Open MariusMerkleQC opened 1 month ago

MariusMerkleQC commented 1 month ago

Description

Problem

When using pl.DataFrame.rolling(), it is only possible to compute aggregated values, but sometimes I just like to keep a certain column.

Example

Imagine that I have a fake data in df_fake. I would like to compute a pl.DataFrame which looks just that keeps the columns "timestamp" and "key", but computes the cumulative mean up to that point in time. This is not possible using .rolling() because there is no operation which just keeps the element. Using .last(), as shown below, fails if there are equal values in the index_column.
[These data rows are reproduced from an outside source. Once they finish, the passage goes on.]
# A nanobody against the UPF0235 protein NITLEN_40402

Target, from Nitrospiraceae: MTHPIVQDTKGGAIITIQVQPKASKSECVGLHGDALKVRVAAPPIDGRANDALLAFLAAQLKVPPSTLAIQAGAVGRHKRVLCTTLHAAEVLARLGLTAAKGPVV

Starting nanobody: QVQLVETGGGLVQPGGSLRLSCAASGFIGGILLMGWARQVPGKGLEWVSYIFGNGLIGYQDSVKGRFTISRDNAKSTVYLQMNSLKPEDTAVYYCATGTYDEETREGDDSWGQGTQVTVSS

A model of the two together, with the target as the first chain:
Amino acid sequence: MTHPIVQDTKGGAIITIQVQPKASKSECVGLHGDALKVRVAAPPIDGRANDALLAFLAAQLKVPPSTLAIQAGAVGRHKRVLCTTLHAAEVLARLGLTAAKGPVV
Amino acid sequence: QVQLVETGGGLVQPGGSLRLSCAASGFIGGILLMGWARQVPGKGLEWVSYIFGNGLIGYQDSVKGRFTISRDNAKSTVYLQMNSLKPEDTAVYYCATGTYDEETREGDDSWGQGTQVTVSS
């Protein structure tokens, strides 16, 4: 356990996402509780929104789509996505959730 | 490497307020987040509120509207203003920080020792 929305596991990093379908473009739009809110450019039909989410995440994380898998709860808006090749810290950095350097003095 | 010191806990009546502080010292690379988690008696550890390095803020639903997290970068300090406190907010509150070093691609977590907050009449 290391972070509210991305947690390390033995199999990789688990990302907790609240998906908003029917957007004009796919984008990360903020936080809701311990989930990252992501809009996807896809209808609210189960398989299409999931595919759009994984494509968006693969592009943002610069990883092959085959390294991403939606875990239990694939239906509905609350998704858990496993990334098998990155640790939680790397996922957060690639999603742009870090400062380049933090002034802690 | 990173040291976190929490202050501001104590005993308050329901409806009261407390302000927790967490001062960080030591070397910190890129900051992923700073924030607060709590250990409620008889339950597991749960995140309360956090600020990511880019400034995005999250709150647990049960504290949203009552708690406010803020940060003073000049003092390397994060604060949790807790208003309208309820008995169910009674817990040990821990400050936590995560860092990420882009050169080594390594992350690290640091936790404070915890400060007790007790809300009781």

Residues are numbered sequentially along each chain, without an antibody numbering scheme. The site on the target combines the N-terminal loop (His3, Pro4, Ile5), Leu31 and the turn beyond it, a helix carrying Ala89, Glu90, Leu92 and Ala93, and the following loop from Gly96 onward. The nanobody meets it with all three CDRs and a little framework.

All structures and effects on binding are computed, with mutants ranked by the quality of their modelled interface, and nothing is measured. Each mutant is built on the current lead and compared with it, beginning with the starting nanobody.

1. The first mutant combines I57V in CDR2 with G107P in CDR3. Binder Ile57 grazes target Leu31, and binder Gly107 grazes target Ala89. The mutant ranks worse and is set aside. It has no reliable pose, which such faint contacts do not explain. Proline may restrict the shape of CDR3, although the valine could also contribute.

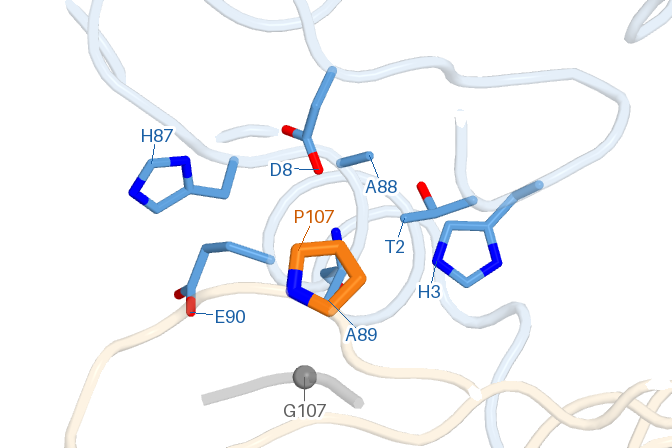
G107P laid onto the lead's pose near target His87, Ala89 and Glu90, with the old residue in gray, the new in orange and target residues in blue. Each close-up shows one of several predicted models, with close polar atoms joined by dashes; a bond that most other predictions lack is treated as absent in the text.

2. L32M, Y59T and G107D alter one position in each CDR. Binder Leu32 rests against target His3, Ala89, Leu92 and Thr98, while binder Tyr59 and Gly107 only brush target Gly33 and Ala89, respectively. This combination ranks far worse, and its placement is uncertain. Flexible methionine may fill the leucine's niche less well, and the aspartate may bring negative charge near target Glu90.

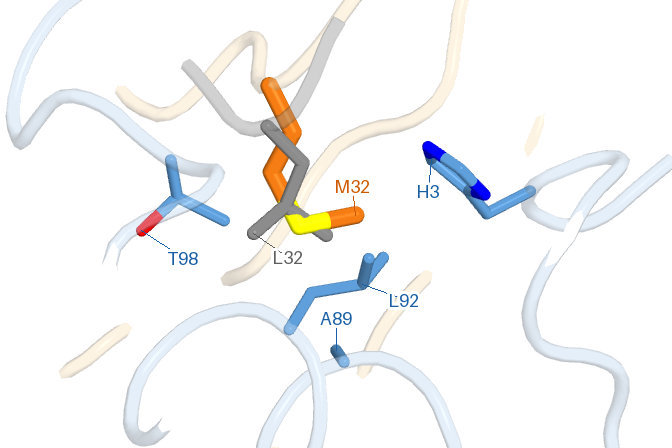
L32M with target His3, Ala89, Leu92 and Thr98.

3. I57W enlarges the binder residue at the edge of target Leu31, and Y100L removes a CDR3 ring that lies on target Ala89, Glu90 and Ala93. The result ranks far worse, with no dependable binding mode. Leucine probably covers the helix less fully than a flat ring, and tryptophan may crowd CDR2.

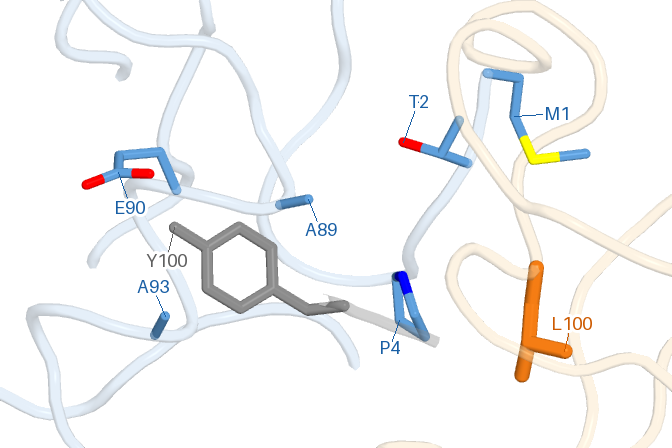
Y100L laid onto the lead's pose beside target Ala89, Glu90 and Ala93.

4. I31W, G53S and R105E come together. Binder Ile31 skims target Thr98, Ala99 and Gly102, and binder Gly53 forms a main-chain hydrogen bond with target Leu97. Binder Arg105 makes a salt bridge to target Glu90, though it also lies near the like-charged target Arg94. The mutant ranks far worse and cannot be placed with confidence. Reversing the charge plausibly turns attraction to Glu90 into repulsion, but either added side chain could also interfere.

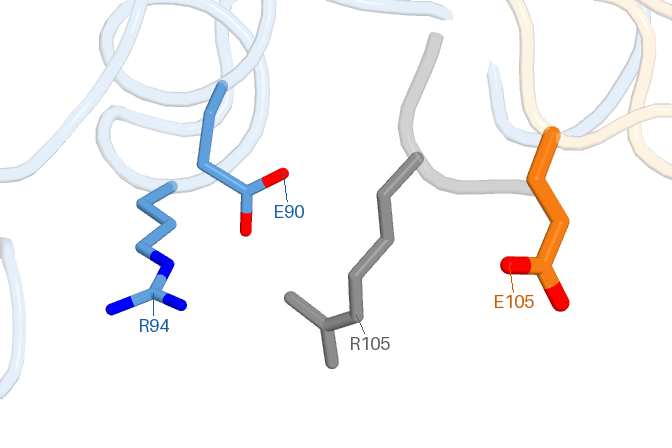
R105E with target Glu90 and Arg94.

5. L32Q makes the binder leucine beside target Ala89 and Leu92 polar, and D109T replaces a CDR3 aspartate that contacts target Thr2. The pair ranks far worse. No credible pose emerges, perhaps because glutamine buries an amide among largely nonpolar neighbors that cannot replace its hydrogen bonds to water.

The only way I manage to work around this is by horizontally concatenating a part of the original df_fake to the rolled data frame, which doesn't look nice at all.

import polars as pl
from datetime import datetime

df_fake = pl.DataFrame(
    data=[
        (datetime(2023, 1, 1, 0, 0, 0), 1, "a"),
        (datetime(2024, 1, 1, 0, 0, 0), 2, "b"),
        (datetime(2024, 1, 1, 0, 0, 0), 3, "c"),
    ],
    schema={"timestamp": pl.Datetime, "value": pl.Int32, "key": pl.Utf8},
    orient="row",
)

df_desired = pl.DataFrame(
    data=[
        (datetime(2023, 1, 1, 0, 0, 0), 1, "a"),
        (datetime(2024, 1, 1, 0, 0, 0), 2, "b"),
        (datetime(2024, 1, 1, 0, 0, 0), 2, "c"),
    ],
    schema={"timestamp": pl.Datetime, "cumulative_mean": pl.Int32, "key": pl.Utf8},
    orient="row",
)

df_rolled = df_fake.rolling(index_column="timestamp", period="5y").agg(
    pl.col("value").mean().alias("cumulative_mean"),
    pl.col("key").last().alias("key"),
)

df_workaround = pl.concat(
    items=[
        df_fake.rolling(index_column="timestamp", period="5y").agg(
            pl.col("value").mean().alias("cumulative_mean"),
        ),
        df_fake.select(pl.col("key")),
    ],
    how="horizontal",
)

Suggestion

What about introducing an optional argument keep_cols: list[str] that just keeps the columns as they are in the original df_fake, yet they don't get lost in the .rolling() operation?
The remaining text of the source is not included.